Tata’s Agratas Is Spending Over Rs. 50,000 Crore On Electric Car Battery Factories

Tata Group’s battery manufacturing arm Agratas is shifting gears, towards actual building of batteries that will end up in electric cars you and me can buy soon. At Somerset in the UK and Sanand in Gujarat, the company is now deep into the period where civil work is nearly done, and battery manufacturing can soon commence.

The combined number will matter to a host of Tata companies including Tata Motors, Jaguar and Land Rover. Not just in an Indian context, but globally.

Somerset is planned at 40 GWh and Sanand at 20 GWh in its first phase, taking the total to 60 GWh. If you assume a modern EV uses a 60 kWh battery pack, that level of annual output is enough for about one million vehicles.

Even the UK site alone could theoretically support roughly 6.7 lakh such EVs a year, while Sanand’s first phase could cover another 3.3 lakh. That is why the next 18 months matter so much.

tata tiago ev battery pack

This is where the story gets more technical than the investment headline suggests. Battery factories become real only when the inside works to extremely tight standards.

That means dry rooms, controlled contamination, formation lines, cell ageing systems, process calibration and quality-control loops that can run at scale without wrecking yield. In practical terms, the fit-out phase is the most crucial step before actual battery making can commence.

At Somerset, the project has crossed a major structural milestone. The steel frame of Building One is complete. It spans 525 metres in length, 167 metres in width and reaches 34 metres at its highest point. Agratas and its construction partners say 23,000 tonnes of steel went into the frame and ancillary buildings, with over 500 people involved in that stage alone.

The next steps there are external cladding, roofing and internal fit-out. That sounds routine, but for a gigafactory this is the most important stage where equipment installation, commissioning and clean-environment validation start stacking on top of one another.

tata agratas 50,000 crore battery factory investment india uk

The Sanand site is smaller in capacity terms, but it matters a lot to Tata Motors’ electric car leadership in India. Agratas has already said the Gujarat plant will manufacture advanced battery cells for both electric vehicles and energy storage systems.

Its first-phase 20 GWh capacity makes it one of the largest battery facilities currently being built in the country. That gives Tata Motors a domestic cell source at a time when EV competition is widening and local value addition is becoming more important for cost control. Only Ola Electric build batteries in India, right from the cell level.

lfp cell

In the UK, the government has formally confirmed a £380 million grant for the Somerset gigafactory. That sits inside a broader support package of more than £470 million. Against a total project bill of around £4 billion, the state support is meaningful, financing nearly 12 % of project cost. It helps de-risk the plant, but the real financial burden still sits with Tata Group and Agratas.

The public money is there to pull strategic manufacturing into the country and secure battery supply chains, not to carry the project on its own. For Agratas, that means scrutiny will rise from here. A factory with this kind of public backing and this scale of private capital cannot afford to drift quietly into delay.

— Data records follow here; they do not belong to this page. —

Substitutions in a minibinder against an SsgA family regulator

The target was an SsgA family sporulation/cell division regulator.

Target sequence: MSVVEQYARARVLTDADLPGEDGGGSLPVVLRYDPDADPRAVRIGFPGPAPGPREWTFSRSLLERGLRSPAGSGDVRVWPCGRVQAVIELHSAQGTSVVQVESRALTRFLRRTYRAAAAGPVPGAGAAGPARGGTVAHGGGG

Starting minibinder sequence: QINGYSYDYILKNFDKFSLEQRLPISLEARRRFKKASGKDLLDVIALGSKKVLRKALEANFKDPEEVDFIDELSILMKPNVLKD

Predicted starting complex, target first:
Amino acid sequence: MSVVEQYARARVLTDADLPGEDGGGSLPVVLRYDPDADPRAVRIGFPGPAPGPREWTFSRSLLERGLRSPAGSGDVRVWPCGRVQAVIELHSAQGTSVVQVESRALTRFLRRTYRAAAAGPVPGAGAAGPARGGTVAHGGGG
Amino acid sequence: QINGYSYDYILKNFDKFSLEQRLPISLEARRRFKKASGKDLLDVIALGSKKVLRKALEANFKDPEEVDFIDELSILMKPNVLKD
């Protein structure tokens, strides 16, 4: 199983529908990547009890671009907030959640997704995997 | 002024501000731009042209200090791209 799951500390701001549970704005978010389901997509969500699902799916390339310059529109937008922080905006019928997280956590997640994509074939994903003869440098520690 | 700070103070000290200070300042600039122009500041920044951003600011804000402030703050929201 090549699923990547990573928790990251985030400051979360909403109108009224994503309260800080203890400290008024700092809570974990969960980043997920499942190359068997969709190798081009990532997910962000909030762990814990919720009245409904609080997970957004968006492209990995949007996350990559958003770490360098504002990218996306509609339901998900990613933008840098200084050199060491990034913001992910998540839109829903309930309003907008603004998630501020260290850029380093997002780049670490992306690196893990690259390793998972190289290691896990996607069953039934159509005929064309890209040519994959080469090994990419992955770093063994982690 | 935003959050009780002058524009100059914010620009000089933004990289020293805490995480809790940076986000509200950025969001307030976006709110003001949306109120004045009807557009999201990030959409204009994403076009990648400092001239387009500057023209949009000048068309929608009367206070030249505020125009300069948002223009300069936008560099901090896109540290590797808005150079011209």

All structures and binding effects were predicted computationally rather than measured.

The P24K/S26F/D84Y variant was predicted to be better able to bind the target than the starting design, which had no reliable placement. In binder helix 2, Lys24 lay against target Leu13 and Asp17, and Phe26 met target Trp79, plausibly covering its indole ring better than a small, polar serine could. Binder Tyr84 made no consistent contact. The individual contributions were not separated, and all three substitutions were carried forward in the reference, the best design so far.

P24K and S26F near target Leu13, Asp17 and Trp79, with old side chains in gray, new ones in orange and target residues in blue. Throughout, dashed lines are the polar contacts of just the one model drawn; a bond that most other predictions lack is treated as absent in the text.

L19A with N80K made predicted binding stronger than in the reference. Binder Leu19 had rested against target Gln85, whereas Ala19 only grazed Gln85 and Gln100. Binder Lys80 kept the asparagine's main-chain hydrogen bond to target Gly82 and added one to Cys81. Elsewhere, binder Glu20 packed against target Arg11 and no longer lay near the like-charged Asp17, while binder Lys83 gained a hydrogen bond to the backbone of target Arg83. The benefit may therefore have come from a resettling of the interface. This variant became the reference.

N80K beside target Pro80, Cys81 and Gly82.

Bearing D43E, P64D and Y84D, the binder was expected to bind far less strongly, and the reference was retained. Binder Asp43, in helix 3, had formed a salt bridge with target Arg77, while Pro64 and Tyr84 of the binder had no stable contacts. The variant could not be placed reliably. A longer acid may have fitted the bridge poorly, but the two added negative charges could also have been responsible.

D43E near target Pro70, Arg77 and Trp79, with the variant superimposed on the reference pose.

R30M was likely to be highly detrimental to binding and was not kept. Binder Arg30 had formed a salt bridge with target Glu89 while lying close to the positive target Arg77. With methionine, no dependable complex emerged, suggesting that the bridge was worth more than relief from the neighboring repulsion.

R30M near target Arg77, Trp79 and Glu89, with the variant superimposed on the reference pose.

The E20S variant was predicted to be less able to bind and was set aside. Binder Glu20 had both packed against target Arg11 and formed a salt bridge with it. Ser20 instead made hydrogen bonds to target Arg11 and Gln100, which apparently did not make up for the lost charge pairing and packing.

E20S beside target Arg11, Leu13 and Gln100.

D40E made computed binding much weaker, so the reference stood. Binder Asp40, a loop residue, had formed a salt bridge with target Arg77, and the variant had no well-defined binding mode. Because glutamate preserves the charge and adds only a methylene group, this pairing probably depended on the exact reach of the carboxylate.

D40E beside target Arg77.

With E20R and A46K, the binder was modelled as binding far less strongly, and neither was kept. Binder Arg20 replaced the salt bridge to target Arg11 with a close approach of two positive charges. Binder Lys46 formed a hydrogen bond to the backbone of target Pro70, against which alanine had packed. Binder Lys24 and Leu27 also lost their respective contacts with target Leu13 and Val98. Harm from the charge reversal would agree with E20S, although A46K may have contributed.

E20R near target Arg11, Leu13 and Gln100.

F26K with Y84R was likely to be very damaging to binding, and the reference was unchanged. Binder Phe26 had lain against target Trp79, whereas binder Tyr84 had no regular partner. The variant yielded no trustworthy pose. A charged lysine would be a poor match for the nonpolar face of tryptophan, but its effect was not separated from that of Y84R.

Somerset also has a wider local impact built into it. The site is expected to create thousands of jobs, and earlier project material has pointed to more than 2,200 people working on site during peak construction activity.

Once operational, it is meant to anchor UK battery supply for Jaguar Land Rover and support a wider clean-tech manufacturing ecosystem. Sanand carries a similar industrial logic here, though the public funding structure has not been disclosed in the same way.

electric car battery skateboard architecture

Next year (2027), if there’s no delay with respect to fit-outs. both at UK and India.

Both the Somerset and Sanand factories are not being built in isolation. They are being built into vehicle plans. Jaguar Land Rover needs Somerset capacity for its EV roadmap. Tata Motors needs Sanand to strengthen its own EV pipeline and reduce dependence on imported cells over time.

If the fit-out and commissioning stage slips, the ramifications will be big. It rolls into sourcing plans, launch timing and cost assumptions for the vehicles that depend on those cells. So, Agratas just cannot afford any slip-up now.